Indeed, the daily close-only chart below shows this market getting comfortable at levels below the 95-handle-area that supported it for FOUR MONTHS.  Herein lies the rationale for our longer-term bear risk parameters at 29-Jul’s 98.30 larger-degree corrective high close and that day’s 101.88 intra-day high.  To truly break Jun-Aug’s downtrend, these are the longer-term bearish risk parameters this market has to recoup. Once again, this emphasizes the importance of technical and trading SCALE commensurate to one’s personal risk profile in trying to navigate this market and identify risk.  We cannot objectively conclude a larger-degree corrective rebound from proof of only shorter-term strength above last Thur’s smaller-degree corrective highs.

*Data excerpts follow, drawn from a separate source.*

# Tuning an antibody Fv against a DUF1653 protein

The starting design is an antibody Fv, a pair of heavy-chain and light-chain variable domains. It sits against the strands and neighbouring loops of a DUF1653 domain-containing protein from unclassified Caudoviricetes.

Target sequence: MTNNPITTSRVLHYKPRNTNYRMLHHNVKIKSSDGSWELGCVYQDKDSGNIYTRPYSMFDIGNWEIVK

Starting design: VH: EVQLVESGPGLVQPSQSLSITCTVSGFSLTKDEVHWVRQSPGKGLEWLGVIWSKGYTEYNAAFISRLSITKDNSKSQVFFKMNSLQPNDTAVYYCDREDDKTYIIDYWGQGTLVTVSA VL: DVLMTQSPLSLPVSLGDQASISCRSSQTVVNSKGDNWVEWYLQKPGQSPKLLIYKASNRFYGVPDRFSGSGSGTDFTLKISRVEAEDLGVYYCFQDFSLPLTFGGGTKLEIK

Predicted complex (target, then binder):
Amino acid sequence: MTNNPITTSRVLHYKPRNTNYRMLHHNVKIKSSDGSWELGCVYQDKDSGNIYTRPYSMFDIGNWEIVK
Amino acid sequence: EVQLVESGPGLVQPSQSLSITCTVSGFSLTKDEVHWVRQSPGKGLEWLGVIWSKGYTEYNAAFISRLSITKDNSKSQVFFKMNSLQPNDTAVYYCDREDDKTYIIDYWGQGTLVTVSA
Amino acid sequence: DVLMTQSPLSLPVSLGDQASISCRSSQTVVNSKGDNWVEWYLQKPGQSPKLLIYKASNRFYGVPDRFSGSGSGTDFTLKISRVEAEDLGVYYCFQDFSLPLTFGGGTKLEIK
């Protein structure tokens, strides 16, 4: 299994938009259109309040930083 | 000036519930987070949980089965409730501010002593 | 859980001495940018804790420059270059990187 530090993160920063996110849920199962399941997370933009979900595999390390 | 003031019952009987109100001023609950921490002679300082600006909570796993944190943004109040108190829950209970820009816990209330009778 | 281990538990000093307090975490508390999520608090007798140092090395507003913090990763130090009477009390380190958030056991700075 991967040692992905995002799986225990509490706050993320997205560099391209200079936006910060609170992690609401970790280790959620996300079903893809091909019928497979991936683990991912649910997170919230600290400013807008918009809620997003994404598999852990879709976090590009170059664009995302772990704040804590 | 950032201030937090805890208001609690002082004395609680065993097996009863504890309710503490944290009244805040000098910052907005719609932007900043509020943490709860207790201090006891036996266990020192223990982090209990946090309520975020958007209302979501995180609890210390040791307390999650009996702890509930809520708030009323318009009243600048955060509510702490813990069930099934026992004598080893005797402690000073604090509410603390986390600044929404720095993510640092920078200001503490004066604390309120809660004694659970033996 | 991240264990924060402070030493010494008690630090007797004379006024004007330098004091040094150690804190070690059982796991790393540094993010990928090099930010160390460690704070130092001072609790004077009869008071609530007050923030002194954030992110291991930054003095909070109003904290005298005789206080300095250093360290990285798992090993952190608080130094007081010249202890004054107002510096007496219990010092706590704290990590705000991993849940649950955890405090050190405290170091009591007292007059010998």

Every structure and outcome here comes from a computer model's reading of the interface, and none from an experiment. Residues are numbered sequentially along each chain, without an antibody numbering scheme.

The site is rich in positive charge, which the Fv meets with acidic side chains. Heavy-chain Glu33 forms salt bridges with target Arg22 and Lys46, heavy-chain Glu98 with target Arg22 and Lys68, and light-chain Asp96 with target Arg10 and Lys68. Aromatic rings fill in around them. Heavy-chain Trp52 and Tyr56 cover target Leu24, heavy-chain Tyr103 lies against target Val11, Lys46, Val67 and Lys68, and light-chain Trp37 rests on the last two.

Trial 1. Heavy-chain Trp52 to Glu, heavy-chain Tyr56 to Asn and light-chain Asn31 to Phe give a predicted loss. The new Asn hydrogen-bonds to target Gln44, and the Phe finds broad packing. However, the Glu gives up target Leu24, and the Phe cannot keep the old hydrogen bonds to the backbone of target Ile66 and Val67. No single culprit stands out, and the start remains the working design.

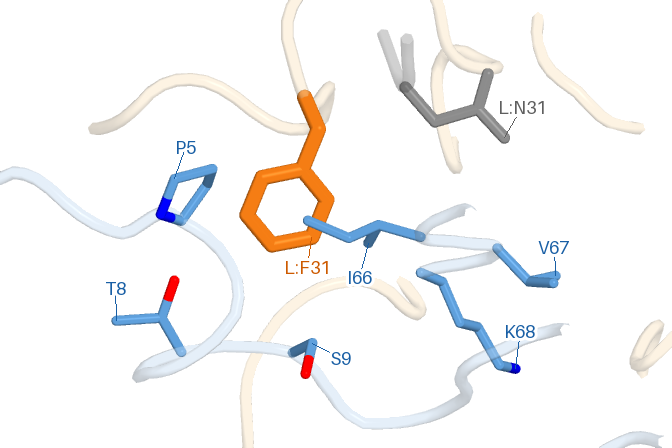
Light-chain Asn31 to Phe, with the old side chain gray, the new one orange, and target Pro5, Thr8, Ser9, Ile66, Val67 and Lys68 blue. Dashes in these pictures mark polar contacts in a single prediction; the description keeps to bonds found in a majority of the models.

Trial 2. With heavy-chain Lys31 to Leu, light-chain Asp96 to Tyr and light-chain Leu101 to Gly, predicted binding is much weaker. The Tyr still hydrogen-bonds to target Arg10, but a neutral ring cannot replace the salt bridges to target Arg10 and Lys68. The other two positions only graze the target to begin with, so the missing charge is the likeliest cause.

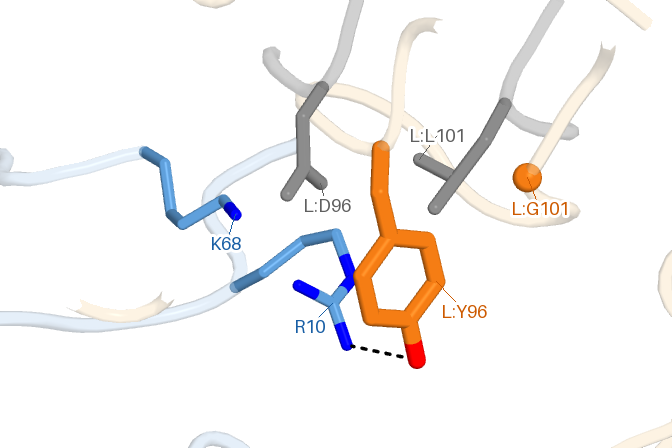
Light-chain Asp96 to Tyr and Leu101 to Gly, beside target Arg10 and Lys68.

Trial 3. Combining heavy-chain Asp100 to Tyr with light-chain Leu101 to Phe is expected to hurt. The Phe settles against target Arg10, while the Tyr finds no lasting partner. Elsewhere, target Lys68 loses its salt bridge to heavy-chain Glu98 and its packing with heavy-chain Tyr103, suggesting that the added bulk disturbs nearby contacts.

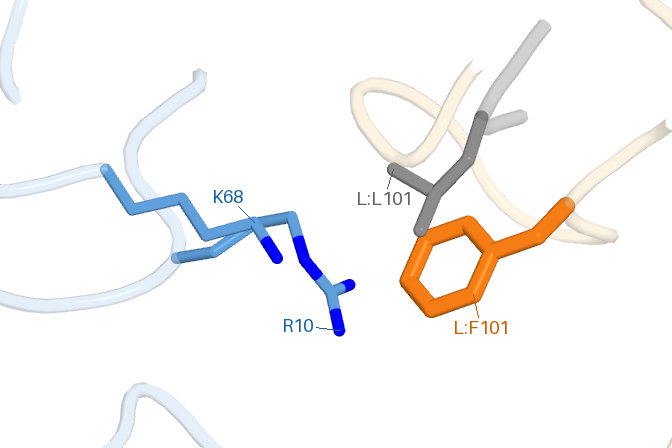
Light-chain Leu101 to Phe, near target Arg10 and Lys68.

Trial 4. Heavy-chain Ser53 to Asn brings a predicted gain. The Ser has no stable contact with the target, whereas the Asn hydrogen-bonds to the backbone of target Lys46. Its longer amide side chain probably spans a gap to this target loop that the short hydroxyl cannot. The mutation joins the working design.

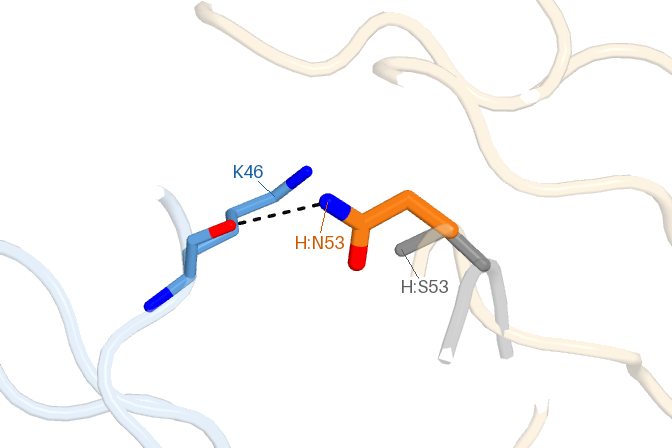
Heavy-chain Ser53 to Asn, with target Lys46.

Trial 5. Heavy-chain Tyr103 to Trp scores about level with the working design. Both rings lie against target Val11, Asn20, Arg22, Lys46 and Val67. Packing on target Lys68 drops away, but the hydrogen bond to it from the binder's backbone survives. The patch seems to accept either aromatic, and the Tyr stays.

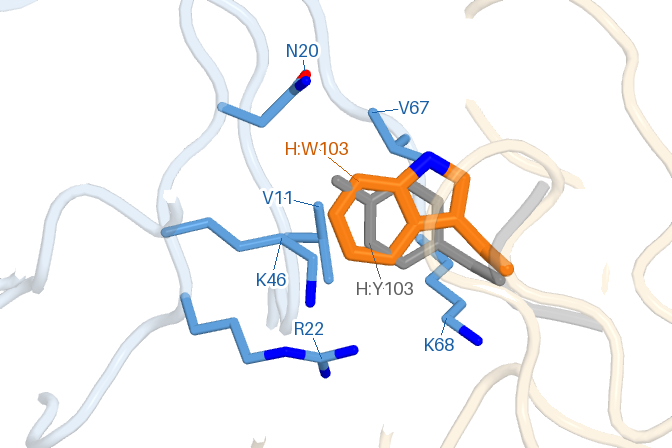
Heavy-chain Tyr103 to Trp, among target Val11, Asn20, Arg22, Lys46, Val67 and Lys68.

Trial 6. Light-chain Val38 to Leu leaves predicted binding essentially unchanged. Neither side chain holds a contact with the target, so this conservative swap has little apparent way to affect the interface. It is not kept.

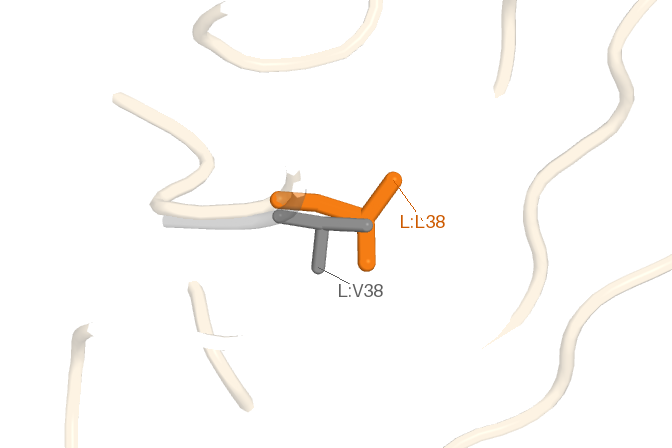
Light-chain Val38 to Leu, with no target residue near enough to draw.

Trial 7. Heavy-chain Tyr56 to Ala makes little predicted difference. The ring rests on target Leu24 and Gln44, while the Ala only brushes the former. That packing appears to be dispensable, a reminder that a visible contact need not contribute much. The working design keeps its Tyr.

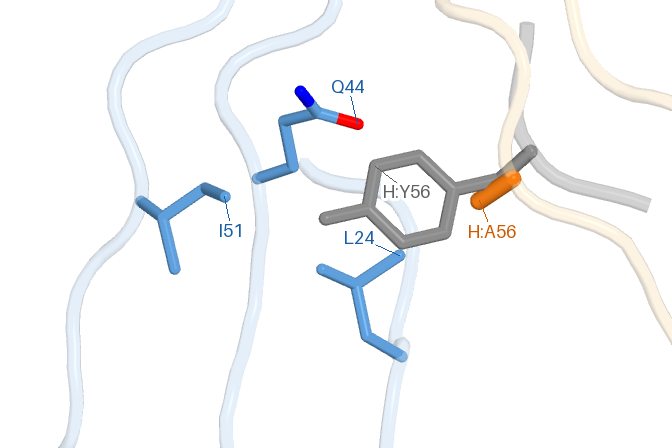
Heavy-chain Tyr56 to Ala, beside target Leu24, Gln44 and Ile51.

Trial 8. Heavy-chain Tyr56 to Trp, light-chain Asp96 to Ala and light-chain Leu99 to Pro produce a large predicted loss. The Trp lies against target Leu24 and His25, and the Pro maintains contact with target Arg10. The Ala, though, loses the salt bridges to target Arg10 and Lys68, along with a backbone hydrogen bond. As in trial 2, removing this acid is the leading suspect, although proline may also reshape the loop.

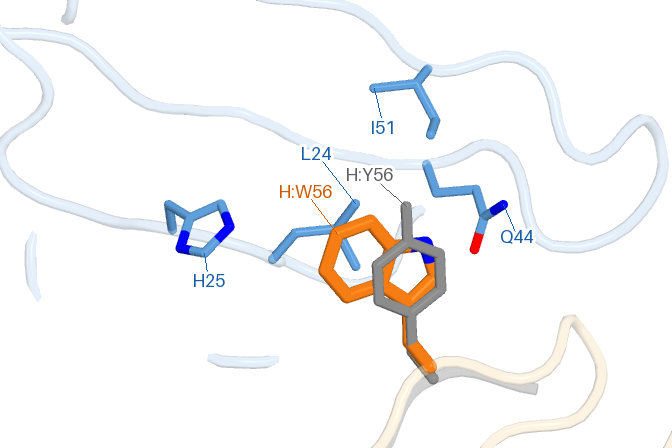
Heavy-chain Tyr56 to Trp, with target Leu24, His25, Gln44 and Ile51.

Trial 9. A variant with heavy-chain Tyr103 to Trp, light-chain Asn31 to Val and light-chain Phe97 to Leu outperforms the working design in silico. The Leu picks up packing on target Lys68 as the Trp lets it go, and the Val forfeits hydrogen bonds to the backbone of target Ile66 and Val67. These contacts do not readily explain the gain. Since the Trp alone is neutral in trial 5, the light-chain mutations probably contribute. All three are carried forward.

From a long-term perspective, the factors on which our major peak/reversal count is predicated remain intact until and unless 14-Jun’s 123.68 high is taken out:

  • a confirmed bearish divergence in WEEKLY momentum (above)
  • the market’s total rejection of the upper-quarter of this market’s historical range (below) amidst
  • historically frothy sentiment/contrary opinion levels
  • a textbook complete 5-wave Elliott sequence from Aug’21’s 61.86 low weekly close that
    • spanned a virtually identical length (i.e. 1.000 progression) to Apr’20 – Jun’21’s preceding 17.18 – 75.19 5-wave rally that
    • completes a major 3-wave and thus corrective (B-Wave) rally from the 2020 low

These issues considered, a bearish policy and exposure remain advised with a recovery above 95.05 and/or a close above 93.99 required for shorter-term traders to move to the sidelines.  Commensurately larger-degree strength above 29-Jul’s 101.88 intra-day high and/or a close above 98.30 is required for longer-term commercial players to follow suit.  In lieu of such weakness, further and possibly accelerated losses remain expected.